Our power of 3 will be a number that can be expressed as (2 x something), or ((3 x something) + 1), or (5 x something). The smallest number which satisfies this is 10
[10 = 2 x 5 = (3 x 3) + 1 = 5 x 2].

Our power of 5 will be a number that can be expressed as (2 x something), or (3 x something), or ((5 x something) + 1). The smallest number which satisfies this is 6
[6 = 2 x 3 = 3 x 2 = (5 x 1) + 1].

So we have a solution!

X = 2^15 x 3^10 x 5^6 = 30,233,088,000,000 = (in standard form) 3.0233088 x 10^13


SOLUTION BREAKDOWN (and sanity check)

Does it work?

2^15 x 3^10 x 5^6 = 2 x (2^7 x 3^5 x 5^3)^2 = [using the laws of indices] 2^((7x2)+1) x 3^(5x2) x 5^(3x2)
= 3 x (2^5 x 3^3 x 5^2)^3 = [using the laws of indices] 2^(5x3) x 3^((3x3)+1) x 5^(2x3)
= 5 x (2^3 x 3^2 x 5^1)^5 = [using the laws of indices] 2^(3x5) x 3^(2x5) x 5^ ((1x5)+1)

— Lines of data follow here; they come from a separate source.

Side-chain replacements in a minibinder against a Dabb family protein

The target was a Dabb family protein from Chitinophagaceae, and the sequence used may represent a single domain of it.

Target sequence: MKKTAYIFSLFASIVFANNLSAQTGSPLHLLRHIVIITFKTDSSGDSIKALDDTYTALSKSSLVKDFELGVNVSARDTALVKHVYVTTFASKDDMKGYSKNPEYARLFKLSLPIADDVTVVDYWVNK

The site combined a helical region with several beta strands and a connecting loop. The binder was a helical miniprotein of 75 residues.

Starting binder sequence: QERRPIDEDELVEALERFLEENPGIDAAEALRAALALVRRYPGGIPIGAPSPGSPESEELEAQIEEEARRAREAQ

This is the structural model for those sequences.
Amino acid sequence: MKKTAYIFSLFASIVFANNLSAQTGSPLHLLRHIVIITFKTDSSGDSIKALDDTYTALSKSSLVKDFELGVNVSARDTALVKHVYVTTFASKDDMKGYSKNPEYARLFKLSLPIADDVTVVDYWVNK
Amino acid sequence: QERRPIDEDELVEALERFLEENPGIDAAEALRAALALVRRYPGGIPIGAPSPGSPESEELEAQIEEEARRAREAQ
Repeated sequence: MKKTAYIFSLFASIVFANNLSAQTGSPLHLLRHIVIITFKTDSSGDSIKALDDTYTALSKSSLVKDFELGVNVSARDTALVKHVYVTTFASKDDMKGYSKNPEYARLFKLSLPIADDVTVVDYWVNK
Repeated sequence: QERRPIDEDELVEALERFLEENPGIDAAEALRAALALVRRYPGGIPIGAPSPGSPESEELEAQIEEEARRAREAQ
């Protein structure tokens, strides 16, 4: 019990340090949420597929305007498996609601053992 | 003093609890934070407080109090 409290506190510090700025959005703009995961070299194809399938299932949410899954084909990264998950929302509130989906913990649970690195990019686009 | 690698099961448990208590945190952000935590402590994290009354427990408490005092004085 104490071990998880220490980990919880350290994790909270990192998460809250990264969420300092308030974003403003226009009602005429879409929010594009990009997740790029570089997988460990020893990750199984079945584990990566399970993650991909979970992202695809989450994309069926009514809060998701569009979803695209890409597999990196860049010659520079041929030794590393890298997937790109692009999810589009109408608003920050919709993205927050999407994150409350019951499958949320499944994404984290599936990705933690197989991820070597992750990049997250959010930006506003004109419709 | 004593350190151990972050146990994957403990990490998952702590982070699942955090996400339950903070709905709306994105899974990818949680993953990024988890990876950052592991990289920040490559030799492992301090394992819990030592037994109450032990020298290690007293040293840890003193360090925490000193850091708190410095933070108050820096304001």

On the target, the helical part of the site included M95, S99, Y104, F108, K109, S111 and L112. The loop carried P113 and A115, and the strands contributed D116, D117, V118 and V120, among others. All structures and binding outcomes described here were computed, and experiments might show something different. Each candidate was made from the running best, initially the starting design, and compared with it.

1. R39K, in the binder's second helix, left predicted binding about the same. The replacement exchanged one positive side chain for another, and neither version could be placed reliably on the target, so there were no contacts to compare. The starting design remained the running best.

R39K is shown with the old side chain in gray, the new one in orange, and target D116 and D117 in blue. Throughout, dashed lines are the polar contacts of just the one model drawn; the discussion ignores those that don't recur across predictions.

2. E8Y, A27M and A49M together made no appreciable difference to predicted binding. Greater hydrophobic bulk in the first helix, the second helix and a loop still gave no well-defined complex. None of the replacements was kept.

From this we can see that if X = 2a^2 = 3b^3 = 5c^5 then:

a = 2^7 x 3^5 x 5^3 = 3,888,000 = (in standard form) 3.888 x 10^6
b = 2^5 x 3^3 x 5^2 = 21600 = (in standard form) 2.16 x 10^4
c = 2^3 x 3^2 x 5^1 = 360

Hmm, that looked an awful lot better when I could use superscript and subscript!